▶ Description of the task
Reproduce the opening lines of the records exactly, up to and including the line in which "This is the" occurs.

=== Begin Enclosure ===

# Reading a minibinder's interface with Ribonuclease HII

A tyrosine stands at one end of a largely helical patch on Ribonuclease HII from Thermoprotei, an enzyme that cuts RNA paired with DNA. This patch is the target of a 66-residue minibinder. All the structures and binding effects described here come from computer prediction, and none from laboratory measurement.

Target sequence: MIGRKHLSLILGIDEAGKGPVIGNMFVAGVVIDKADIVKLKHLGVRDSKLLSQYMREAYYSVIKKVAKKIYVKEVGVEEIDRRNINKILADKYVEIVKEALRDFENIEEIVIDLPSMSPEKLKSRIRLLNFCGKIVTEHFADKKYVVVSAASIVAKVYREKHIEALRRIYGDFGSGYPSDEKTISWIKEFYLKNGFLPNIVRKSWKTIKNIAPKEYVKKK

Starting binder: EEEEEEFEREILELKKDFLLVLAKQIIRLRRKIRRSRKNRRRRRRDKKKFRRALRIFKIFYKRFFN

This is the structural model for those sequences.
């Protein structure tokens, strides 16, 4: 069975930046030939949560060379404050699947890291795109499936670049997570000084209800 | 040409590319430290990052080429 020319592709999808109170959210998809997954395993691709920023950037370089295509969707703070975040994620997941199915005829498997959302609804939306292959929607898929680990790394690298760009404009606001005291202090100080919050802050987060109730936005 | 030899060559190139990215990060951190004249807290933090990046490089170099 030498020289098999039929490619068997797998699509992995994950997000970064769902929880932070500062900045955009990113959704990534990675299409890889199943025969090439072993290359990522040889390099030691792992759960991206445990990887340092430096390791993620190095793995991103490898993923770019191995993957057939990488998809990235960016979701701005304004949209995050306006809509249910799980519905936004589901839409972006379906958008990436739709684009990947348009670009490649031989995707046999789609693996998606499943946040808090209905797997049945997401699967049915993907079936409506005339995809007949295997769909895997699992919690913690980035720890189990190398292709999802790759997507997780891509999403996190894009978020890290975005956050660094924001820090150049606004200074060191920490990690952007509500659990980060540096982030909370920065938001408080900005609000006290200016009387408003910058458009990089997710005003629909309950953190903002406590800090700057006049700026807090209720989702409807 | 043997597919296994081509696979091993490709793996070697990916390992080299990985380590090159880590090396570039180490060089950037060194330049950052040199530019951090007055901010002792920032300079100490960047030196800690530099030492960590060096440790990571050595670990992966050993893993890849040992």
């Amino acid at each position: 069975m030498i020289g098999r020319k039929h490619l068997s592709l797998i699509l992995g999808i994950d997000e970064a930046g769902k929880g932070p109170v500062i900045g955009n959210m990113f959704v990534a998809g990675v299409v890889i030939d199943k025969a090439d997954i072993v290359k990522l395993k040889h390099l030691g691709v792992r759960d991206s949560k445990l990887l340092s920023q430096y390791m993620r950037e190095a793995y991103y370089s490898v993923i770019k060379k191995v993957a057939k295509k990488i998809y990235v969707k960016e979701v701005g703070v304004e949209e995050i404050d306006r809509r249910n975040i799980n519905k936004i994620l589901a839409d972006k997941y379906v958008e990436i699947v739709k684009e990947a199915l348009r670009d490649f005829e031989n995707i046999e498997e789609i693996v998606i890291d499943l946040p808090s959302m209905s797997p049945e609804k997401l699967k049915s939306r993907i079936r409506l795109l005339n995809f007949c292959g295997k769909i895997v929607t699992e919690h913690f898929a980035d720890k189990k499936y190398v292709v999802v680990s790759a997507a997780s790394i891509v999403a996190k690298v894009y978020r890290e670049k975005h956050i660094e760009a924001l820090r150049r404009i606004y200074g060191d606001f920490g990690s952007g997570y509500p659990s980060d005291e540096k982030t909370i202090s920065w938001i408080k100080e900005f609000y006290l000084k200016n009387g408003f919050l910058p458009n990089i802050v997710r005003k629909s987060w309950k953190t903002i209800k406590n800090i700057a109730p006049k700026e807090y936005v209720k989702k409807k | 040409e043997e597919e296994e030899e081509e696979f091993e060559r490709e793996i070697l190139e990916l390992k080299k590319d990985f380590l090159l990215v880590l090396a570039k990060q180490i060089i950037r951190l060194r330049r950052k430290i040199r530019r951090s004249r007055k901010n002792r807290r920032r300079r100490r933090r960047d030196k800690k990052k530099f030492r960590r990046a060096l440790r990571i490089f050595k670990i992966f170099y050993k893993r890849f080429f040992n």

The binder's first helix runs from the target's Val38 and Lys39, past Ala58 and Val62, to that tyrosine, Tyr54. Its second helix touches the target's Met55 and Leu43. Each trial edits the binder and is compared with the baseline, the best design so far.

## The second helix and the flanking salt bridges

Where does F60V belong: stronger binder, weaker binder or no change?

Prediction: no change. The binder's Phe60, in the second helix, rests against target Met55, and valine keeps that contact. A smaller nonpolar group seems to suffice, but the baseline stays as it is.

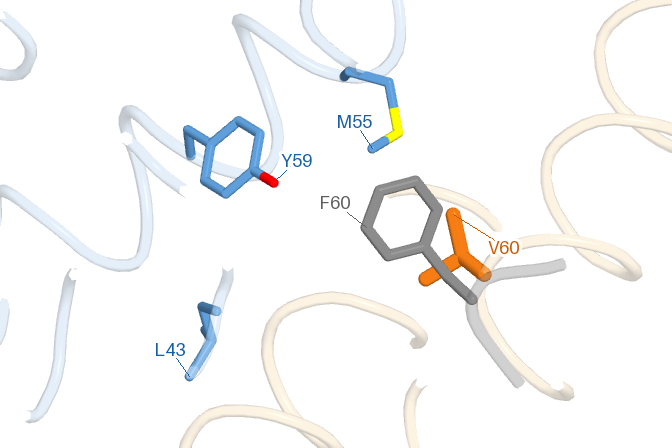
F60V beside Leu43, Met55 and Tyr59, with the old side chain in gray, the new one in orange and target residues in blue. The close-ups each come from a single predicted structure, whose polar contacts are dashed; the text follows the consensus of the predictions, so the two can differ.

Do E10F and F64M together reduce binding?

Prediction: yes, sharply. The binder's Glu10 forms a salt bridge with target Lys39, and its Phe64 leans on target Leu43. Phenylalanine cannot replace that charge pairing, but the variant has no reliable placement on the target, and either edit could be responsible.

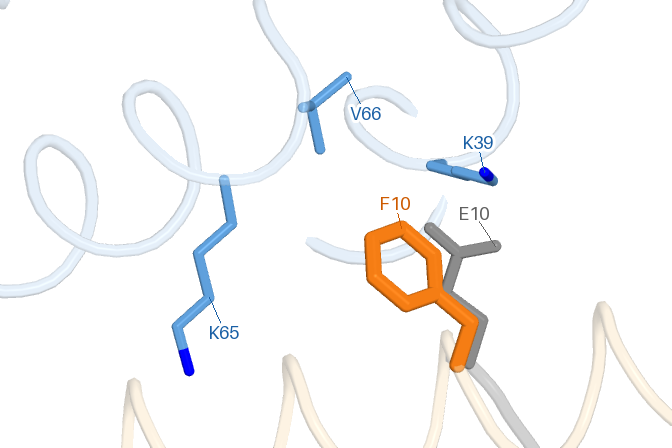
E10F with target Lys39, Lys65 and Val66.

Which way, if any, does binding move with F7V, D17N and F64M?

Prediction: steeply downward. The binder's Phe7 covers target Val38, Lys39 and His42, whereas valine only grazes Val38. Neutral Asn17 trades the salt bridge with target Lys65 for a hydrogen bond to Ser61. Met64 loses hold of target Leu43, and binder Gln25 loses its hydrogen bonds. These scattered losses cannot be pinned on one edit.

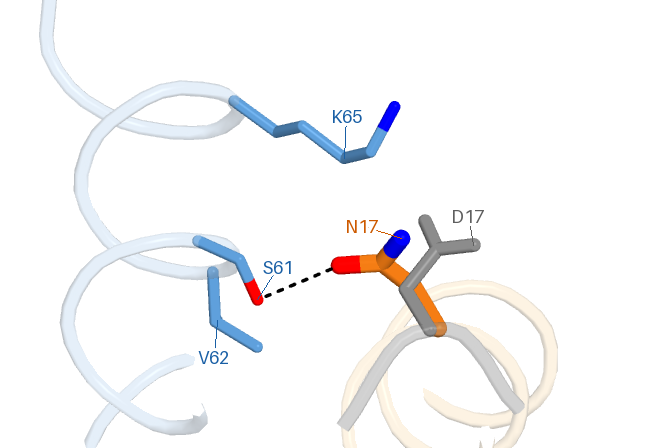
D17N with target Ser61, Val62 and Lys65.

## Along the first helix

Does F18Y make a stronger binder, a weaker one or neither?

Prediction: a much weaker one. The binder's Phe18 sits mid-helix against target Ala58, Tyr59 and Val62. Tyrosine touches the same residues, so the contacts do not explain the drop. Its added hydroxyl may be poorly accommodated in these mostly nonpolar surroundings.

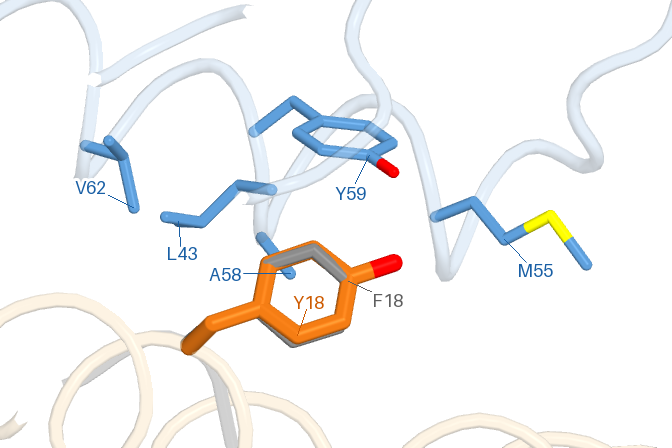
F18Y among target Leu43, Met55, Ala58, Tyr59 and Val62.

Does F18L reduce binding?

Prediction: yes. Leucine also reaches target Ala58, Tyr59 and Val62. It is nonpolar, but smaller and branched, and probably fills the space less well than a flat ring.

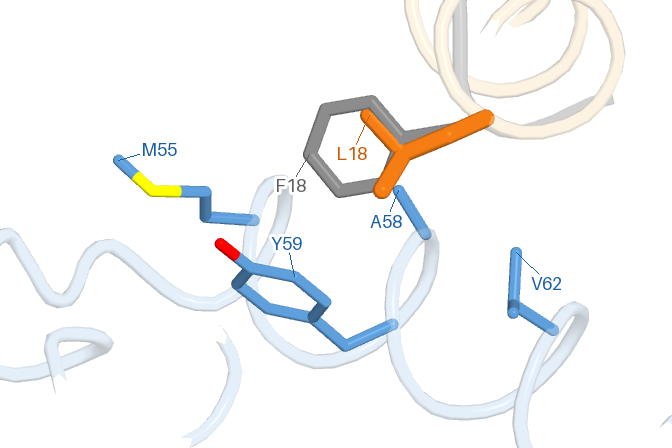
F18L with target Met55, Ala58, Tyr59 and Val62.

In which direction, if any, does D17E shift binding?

=== End Enclosure ===

▶ Task result
# Reading a minibinder's interface with Ribonuclease HII

A tyrosine stands at one end of a largely helical patch on Ribonuclease HII from Thermoprotei, an enzyme that cuts RNA paired with DNA. This patch is the target of a 66-residue minibinder. All the structures and binding effects described here come from computer prediction, and none from laboratory measurement.

Target sequence: MIGRKHLSLILGIDEAGKGPVIGNMFVAGVVIDKADIVKLKHLGVRDSKLLSQYMREAYYSVIKKVAKKIYVKEVGVEEIDRRNINKILADKYVEIVKEALRDFENIEEIVIDLPSMSPEKLKSRIRLLNFCGKIVTEHFADKKYVVVSAASIVAKVYREKHIEALRRIYGDFGSGYPSDEKTISWIKEFYLKNGFLPNIVRKSWKTIKNIAPKEYVKKK

Starting binder: EEEEEEFEREILELKKDFLLVLAKQIIRLRRKIRRSRKNRRRRRRDKKKFRRALRIFKIFYKRFFN

This is the structural model for those sequences.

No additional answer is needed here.